[What you need to do]:
Return nothing but the lines from the one with "A phenylalanine on" through the one with "## Alanine 35" in the data below, word for word and without pictures.
━━━━━━━━━━━━━━━━━━━━━━━━━━━━━━
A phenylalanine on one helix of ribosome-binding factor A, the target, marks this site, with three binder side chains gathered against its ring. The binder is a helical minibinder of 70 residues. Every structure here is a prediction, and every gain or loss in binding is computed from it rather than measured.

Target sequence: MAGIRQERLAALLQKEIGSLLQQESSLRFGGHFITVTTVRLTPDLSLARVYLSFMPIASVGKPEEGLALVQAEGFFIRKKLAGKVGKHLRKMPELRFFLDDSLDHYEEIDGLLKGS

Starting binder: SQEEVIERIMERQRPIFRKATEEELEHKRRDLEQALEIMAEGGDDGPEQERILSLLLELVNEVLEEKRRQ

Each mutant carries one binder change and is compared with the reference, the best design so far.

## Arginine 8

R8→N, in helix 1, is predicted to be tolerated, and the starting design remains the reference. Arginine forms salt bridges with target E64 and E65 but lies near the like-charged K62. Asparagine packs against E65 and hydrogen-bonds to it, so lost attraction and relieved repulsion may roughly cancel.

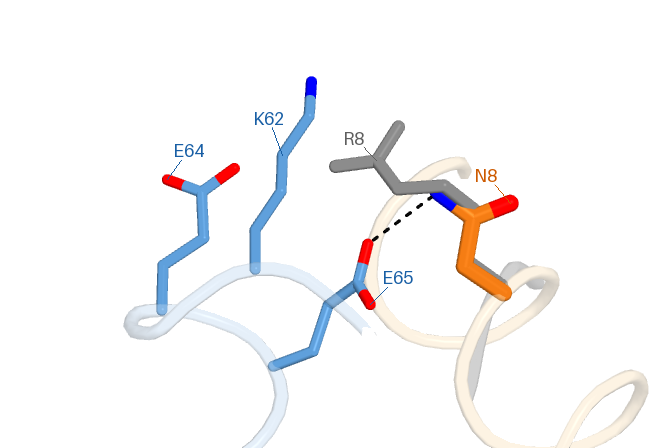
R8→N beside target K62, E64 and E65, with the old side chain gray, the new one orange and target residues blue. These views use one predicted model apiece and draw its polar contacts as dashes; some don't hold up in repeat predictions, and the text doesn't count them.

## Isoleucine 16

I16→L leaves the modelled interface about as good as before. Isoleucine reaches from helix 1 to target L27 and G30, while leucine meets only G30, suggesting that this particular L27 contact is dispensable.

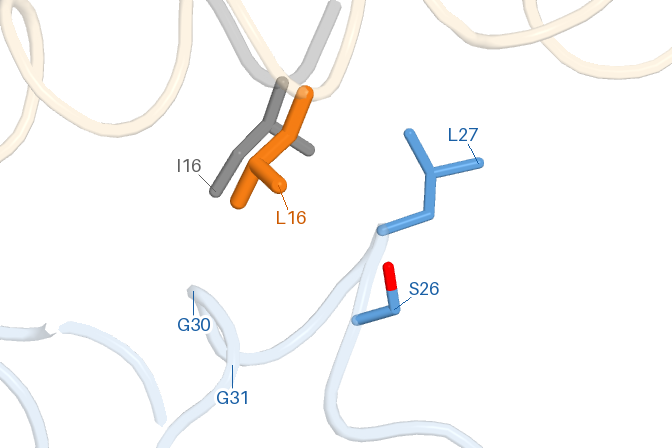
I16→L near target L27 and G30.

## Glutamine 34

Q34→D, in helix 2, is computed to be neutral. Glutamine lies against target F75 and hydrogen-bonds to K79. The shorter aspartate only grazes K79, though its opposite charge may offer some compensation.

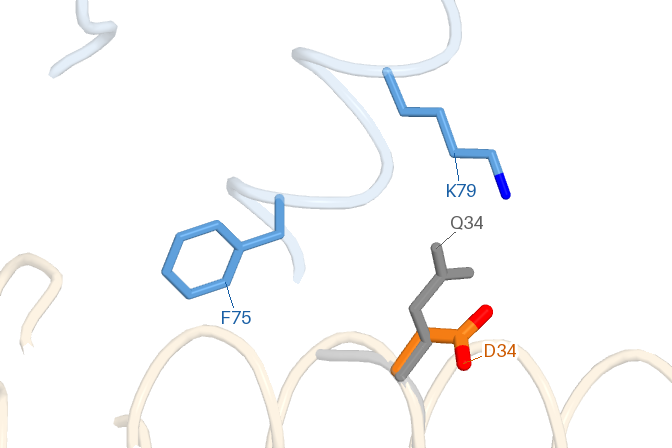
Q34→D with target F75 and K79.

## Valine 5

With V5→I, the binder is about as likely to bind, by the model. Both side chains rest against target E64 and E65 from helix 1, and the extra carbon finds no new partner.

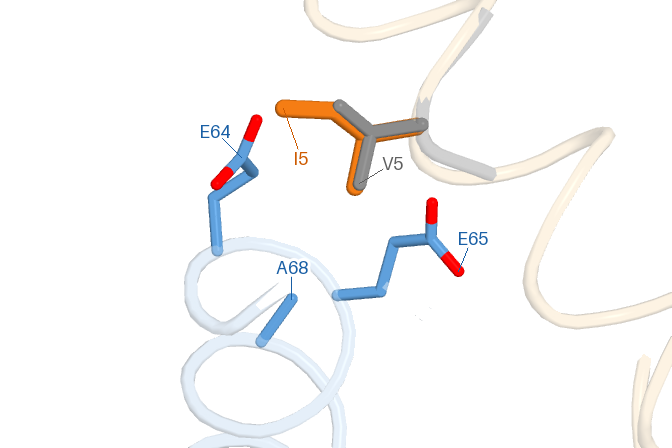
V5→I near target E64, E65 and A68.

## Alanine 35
━━━━━━━━━━━━━━━━━━━━━━━━━━━━━━
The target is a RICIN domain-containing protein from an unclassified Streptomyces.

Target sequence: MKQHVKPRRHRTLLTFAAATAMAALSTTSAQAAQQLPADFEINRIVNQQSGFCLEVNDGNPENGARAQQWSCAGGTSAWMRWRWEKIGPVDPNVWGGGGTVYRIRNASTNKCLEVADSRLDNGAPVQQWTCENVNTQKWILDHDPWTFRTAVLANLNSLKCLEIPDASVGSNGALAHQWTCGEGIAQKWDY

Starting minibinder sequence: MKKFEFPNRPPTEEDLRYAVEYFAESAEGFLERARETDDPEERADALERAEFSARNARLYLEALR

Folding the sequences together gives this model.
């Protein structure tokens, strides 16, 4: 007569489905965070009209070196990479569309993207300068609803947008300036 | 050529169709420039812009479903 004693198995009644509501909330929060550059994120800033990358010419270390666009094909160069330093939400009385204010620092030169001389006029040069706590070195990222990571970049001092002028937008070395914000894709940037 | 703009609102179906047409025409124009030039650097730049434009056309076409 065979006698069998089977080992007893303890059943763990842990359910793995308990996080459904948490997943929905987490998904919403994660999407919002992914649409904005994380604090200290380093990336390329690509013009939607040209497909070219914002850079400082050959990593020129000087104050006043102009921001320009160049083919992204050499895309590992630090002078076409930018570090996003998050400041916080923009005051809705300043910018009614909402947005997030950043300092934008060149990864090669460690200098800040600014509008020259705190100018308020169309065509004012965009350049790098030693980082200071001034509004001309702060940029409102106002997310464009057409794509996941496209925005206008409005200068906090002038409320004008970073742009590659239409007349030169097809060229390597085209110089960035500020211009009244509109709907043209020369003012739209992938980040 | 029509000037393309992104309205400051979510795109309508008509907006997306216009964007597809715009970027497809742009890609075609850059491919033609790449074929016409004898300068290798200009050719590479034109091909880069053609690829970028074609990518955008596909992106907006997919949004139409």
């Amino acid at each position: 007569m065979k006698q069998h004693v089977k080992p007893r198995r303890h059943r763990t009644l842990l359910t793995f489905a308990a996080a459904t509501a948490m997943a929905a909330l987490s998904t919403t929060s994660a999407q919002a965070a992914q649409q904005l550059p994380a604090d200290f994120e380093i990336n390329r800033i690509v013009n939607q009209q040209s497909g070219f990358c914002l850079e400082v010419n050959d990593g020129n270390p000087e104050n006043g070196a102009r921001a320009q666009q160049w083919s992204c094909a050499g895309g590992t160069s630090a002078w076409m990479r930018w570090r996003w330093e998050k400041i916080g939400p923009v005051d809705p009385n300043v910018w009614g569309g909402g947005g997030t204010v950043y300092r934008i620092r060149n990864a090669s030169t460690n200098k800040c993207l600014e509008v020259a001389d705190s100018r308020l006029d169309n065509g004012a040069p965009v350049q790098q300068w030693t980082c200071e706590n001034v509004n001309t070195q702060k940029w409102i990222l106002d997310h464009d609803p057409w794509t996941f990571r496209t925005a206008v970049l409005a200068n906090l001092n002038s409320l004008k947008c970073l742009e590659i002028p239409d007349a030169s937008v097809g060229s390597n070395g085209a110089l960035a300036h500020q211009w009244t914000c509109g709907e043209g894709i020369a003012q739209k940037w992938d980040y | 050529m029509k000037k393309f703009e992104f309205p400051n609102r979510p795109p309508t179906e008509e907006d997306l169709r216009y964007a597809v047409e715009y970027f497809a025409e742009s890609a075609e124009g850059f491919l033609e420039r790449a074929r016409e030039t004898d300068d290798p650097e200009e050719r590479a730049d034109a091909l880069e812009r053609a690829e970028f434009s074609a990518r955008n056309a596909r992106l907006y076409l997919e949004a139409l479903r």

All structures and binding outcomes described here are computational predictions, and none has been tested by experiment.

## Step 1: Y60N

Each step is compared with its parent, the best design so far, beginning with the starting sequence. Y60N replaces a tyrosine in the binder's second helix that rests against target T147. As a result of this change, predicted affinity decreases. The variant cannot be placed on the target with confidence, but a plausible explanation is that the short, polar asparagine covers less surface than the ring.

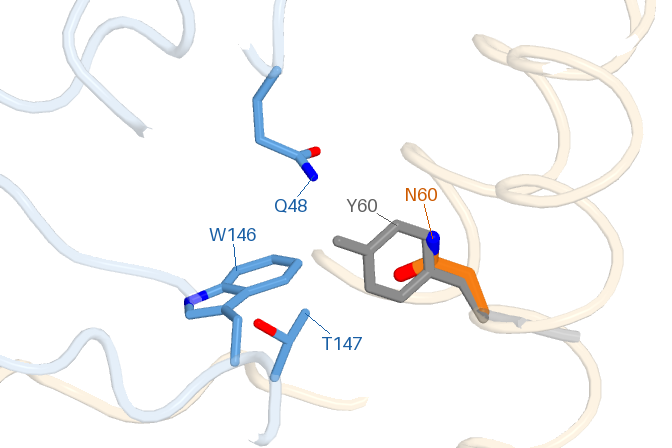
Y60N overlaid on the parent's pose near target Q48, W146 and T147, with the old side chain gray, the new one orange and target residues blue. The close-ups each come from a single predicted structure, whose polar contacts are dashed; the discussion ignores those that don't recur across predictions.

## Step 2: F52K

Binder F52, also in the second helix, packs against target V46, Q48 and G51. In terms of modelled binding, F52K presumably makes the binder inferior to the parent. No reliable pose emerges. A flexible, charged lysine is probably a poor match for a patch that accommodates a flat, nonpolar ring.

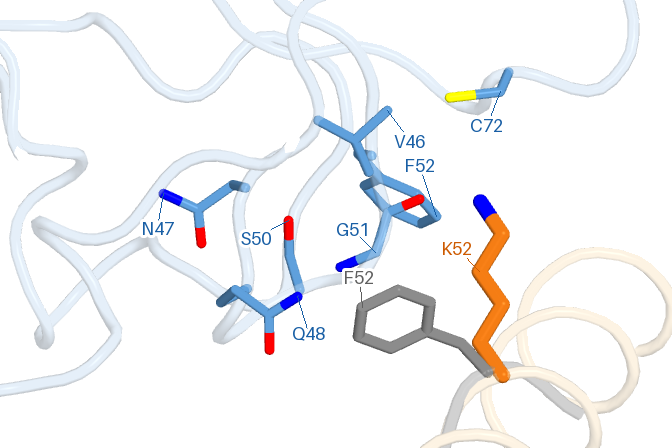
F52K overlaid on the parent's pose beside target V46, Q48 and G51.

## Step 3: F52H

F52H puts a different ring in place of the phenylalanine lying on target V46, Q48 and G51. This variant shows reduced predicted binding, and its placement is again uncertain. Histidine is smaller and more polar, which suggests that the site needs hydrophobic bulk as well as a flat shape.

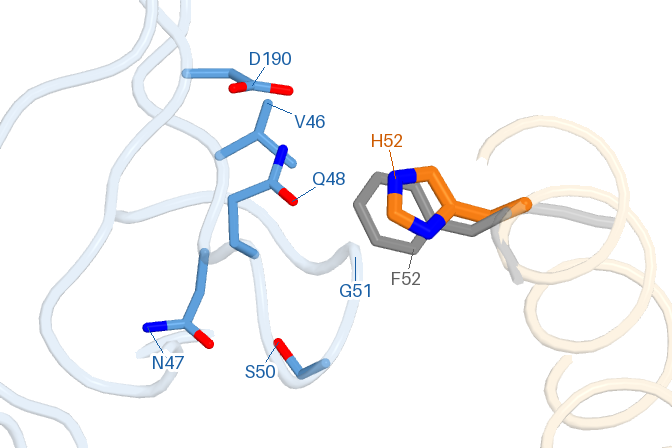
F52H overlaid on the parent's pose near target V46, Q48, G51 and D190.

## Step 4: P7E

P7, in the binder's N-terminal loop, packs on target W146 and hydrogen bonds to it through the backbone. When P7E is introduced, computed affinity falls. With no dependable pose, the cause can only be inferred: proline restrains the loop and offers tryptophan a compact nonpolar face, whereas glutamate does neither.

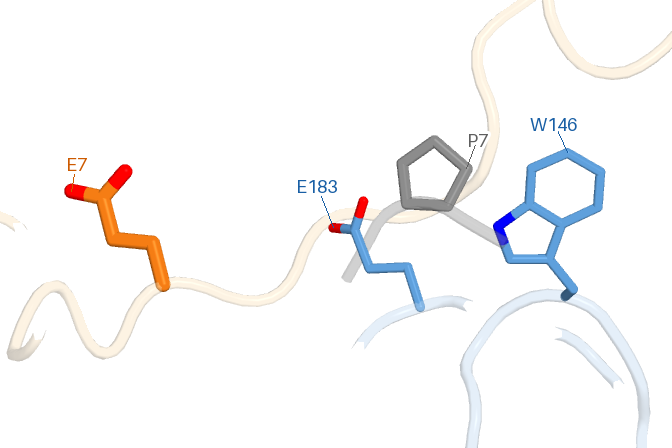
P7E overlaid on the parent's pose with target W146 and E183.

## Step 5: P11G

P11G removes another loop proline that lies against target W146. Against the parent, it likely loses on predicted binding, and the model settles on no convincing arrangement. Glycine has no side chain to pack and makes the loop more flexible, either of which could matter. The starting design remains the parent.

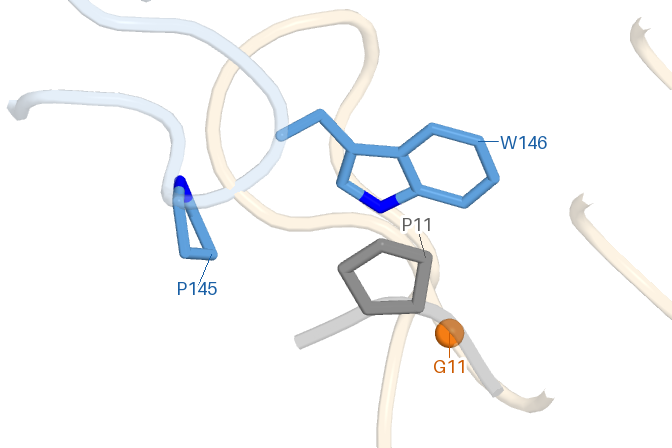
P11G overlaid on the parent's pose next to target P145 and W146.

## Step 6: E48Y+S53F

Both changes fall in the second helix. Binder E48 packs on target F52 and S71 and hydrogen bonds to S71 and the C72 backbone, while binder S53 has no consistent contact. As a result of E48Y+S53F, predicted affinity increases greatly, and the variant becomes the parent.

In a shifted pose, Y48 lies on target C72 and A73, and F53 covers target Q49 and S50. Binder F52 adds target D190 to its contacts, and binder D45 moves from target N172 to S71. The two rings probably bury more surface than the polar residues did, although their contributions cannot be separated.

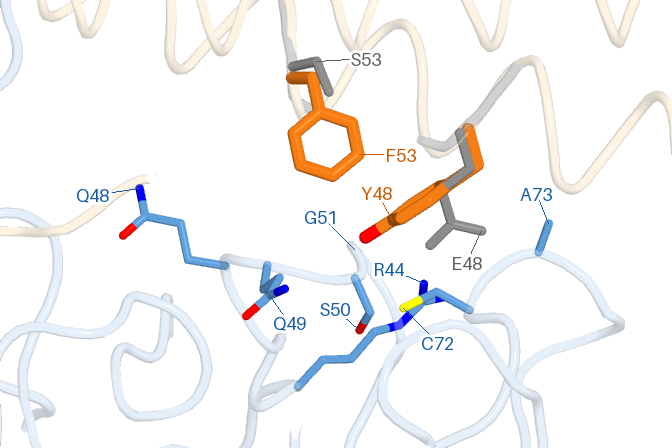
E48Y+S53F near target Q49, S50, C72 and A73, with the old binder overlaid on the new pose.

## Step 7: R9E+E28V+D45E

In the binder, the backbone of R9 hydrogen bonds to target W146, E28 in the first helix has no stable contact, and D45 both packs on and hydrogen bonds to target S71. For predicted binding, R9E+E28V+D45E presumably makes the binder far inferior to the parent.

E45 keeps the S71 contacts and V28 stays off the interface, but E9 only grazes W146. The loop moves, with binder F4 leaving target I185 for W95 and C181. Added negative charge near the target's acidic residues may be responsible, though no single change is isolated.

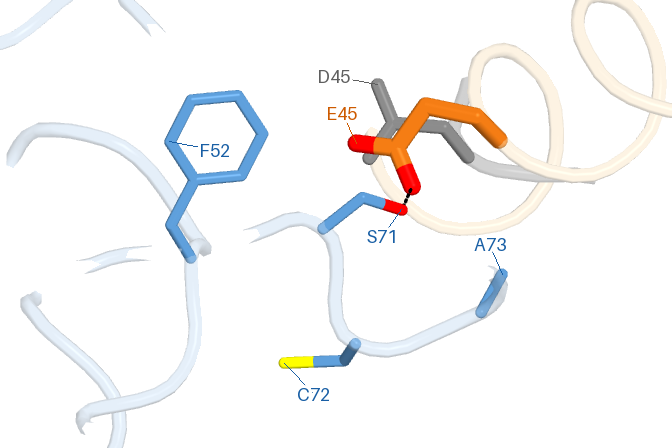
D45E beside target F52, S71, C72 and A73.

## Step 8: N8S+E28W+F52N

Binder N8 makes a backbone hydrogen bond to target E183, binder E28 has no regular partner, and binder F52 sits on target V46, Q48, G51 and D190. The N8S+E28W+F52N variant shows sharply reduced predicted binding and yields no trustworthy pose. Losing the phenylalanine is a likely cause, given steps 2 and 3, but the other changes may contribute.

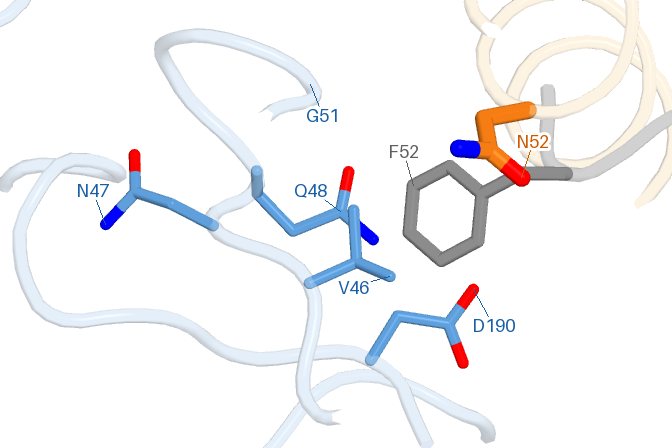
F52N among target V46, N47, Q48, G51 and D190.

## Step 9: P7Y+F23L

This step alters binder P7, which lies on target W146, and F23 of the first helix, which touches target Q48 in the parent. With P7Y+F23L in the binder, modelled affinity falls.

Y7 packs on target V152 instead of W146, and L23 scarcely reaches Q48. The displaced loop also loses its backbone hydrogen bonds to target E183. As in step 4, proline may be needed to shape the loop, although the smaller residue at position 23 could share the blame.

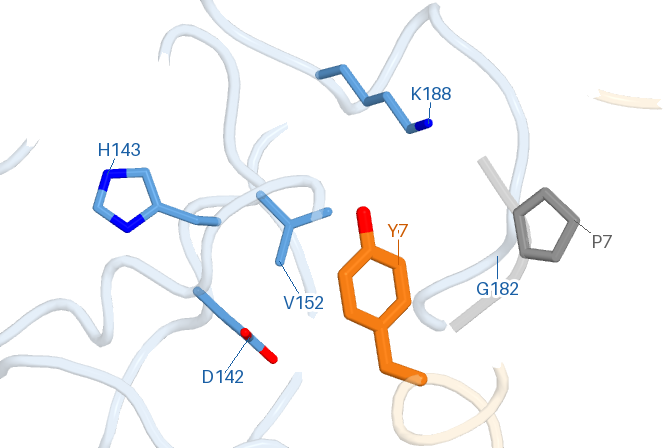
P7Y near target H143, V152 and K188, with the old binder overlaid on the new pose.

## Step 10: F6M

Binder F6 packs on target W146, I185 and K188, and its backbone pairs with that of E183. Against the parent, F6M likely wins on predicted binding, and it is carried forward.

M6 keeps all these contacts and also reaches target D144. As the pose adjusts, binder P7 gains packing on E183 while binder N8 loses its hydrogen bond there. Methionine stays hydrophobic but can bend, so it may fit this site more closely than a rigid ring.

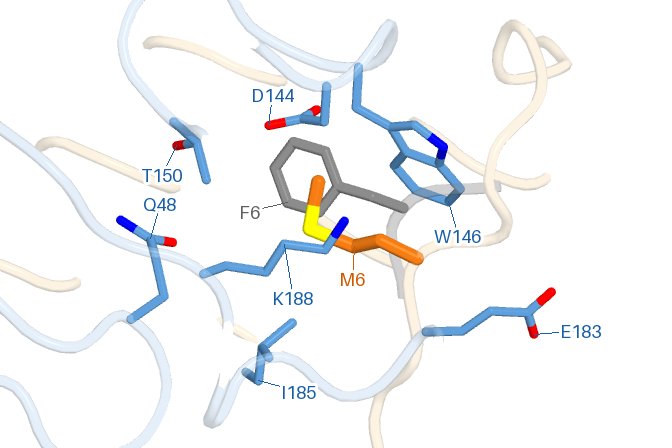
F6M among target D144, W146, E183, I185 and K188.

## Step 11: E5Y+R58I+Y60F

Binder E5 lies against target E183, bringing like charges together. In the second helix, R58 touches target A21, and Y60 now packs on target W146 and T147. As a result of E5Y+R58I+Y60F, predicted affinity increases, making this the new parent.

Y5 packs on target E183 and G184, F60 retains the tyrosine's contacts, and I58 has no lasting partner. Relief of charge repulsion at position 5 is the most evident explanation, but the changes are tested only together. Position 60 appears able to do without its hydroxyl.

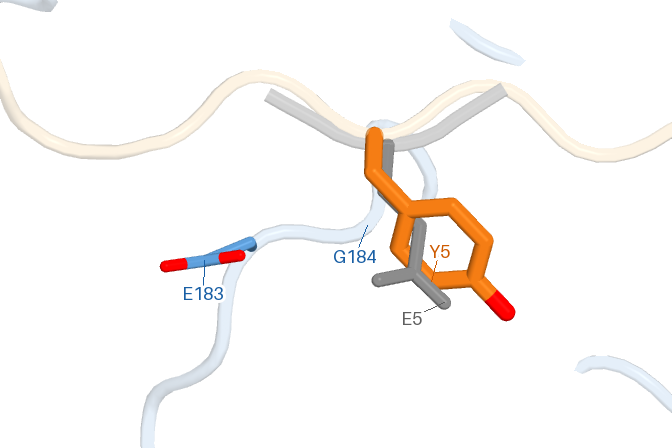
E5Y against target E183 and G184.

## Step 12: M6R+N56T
━━━━━━━━━━━━━━━━━━━━━━━━━━━━━━
[Response to this task]:
A phenylalanine on one helix of ribosome-binding factor A, the target, marks this site, with three binder side chains gathered against its ring. The binder is a helical minibinder of 70 residues. Every structure here is a prediction, and every gain or loss in binding is computed from it rather than measured.

Target sequence: MAGIRQERLAALLQKEIGSLLQQESSLRFGGHFITVTTVRLTPDLSLARVYLSFMPIASVGKPEEGLALVQAEGFFIRKKLAGKVGKHLRKMPELRFFLDDSLDHYEEIDGLLKGS

Starting binder: SQEEVIERIMERQRPIFRKATEEELEHKRRDLEQALEIMAEGGDDGPEQERILSLLLELVNEVLEEKRRQ

Each mutant carries one binder change and is compared with the reference, the best design so far.

## Arginine 8

R8→N, in helix 1, is predicted to be tolerated, and the starting design remains the reference. Arginine forms salt bridges with target E64 and E65 but lies near the like-charged K62. Asparagine packs against E65 and hydrogen-bonds to it, so lost attraction and relieved repulsion may roughly cancel.

R8→N beside target K62, E64 and E65, with the old side chain gray, the new one orange and target residues blue. These views use one predicted model apiece and draw its polar contacts as dashes; some don't hold up in repeat predictions, and the text doesn't count them.

## Isoleucine 16

I16→L leaves the modelled interface about as good as before. Isoleucine reaches from helix 1 to target L27 and G30, while leucine meets only G30, suggesting that this particular L27 contact is dispensable.

I16→L near target L27 and G30.

## Glutamine 34

Q34→D, in helix 2, is computed to be neutral. Glutamine lies against target F75 and hydrogen-bonds to K79. The shorter aspartate only grazes K79, though its opposite charge may offer some compensation.

Q34→D with target F75 and K79.

## Valine 5

With V5→I, the binder is about as likely to bind, by the model. Both side chains rest against target E64 and E65 from helix 1, and the extra carbon finds no new partner.

V5→I near target E64, E65 and A68.

## Alanine 35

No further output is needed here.